The artists’ association Hagenbund was founded in 1900 in response to the conservatism of the Künstlerhaus. Latest by the 1920s, it had established itself as “today’s most radical group” (Robert Musil, 1922) within Viennese artists’ associations. The association’s exhibition venue Zedlitzhalle in Vienna’s 1st district, which was first used in 1902, not only gave a platform and a sense of identity to members but also served as a hall for innovative exhibition concepts and international art presentations.
Following presentations at the Kunstschau Wien exhibitions held in Vienna in 1908 and 1909, the Hagenbund gained a reputation as an eminent platform for young, contemporary art throughout the 1910s. Significant steps were two exhibitions for painting and sculpture, the legendary Sonderausstellung Malerei und Plastik held in 1911, featuring works by Oskar Kokoschka, Anton Faistauer, Anton Kolig and Albert Paris Gütersloh, and another the following year, which featured the same protagonists from the environs of the Neukunstgruppe but also included numerous works by Egon Schiele. The 1920s, especially, are considered the Hagenbund’s heyday, when its members crossed the threshold from moderate to radical Modernism. Though the Hagenbund’s exponents pursued diverse styles and were not bound by a manifesto, their emphasis on New Objectivity and on post-Expressionist tendencies with Cubist influences represents a shared characteristic.

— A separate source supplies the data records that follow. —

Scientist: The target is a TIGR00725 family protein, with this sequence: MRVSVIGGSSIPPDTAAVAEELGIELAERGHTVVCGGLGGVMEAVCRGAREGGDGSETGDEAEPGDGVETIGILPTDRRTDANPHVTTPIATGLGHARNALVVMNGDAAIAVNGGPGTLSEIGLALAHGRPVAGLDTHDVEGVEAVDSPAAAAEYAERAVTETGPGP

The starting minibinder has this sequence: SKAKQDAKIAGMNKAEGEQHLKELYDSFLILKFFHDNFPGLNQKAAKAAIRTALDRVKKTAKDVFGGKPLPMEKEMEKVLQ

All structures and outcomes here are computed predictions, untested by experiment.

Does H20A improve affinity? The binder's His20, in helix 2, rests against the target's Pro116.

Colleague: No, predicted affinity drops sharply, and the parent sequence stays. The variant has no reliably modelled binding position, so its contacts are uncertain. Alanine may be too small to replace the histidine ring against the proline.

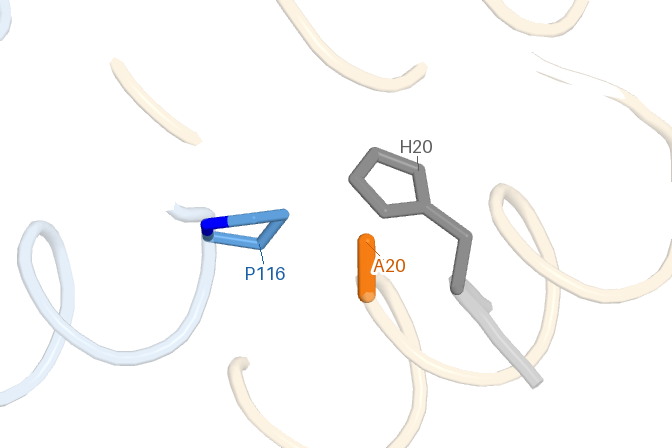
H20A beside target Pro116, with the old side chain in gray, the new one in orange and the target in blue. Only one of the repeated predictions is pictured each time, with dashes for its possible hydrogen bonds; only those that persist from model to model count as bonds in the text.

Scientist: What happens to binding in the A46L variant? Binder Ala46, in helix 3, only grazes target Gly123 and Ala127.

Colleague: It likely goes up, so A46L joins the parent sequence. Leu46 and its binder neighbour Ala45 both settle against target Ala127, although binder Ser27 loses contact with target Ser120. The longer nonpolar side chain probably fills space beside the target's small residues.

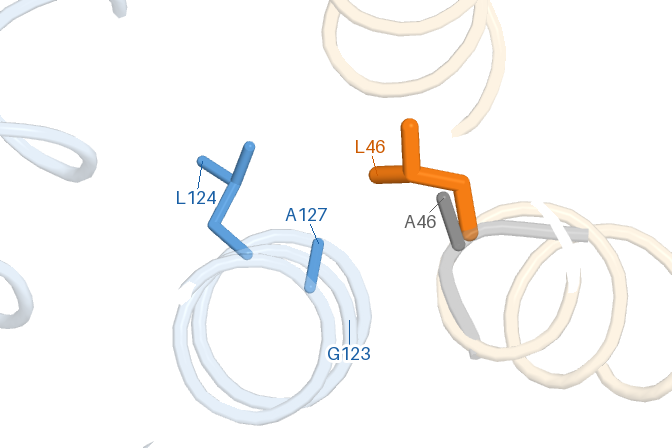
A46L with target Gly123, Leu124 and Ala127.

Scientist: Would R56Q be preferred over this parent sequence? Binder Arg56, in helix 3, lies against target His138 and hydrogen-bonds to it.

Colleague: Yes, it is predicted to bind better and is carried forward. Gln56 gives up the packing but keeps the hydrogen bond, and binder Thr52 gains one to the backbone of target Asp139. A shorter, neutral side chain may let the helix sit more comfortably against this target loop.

Throughout the almost four decades of its existence, the Hagenbund experienced a highly changeful history shaped by the transition from a monarchy to the proclamation of the First Austrian Republic, and from the Austrofascist corporate state to the seizure of power by the National Socialists. The latter prompted the association’s dissolution in September 1938 on account of the modern and liberal approach of its representatives, the great number of artists with Jewish roots as well as its portion of left-wing members. Many of the Hagenbund’s members, including Georg and Bettina Ehrlich-Bauer, Josef Floch, Carry Hauser, Lilly Steiner, Otto Rudolf Schatz and Felix Albrecht Harta, had to emigrate, while others – like Robert Kohl and Fritz Schwarz-Waldegg – were murdered in concentration camps.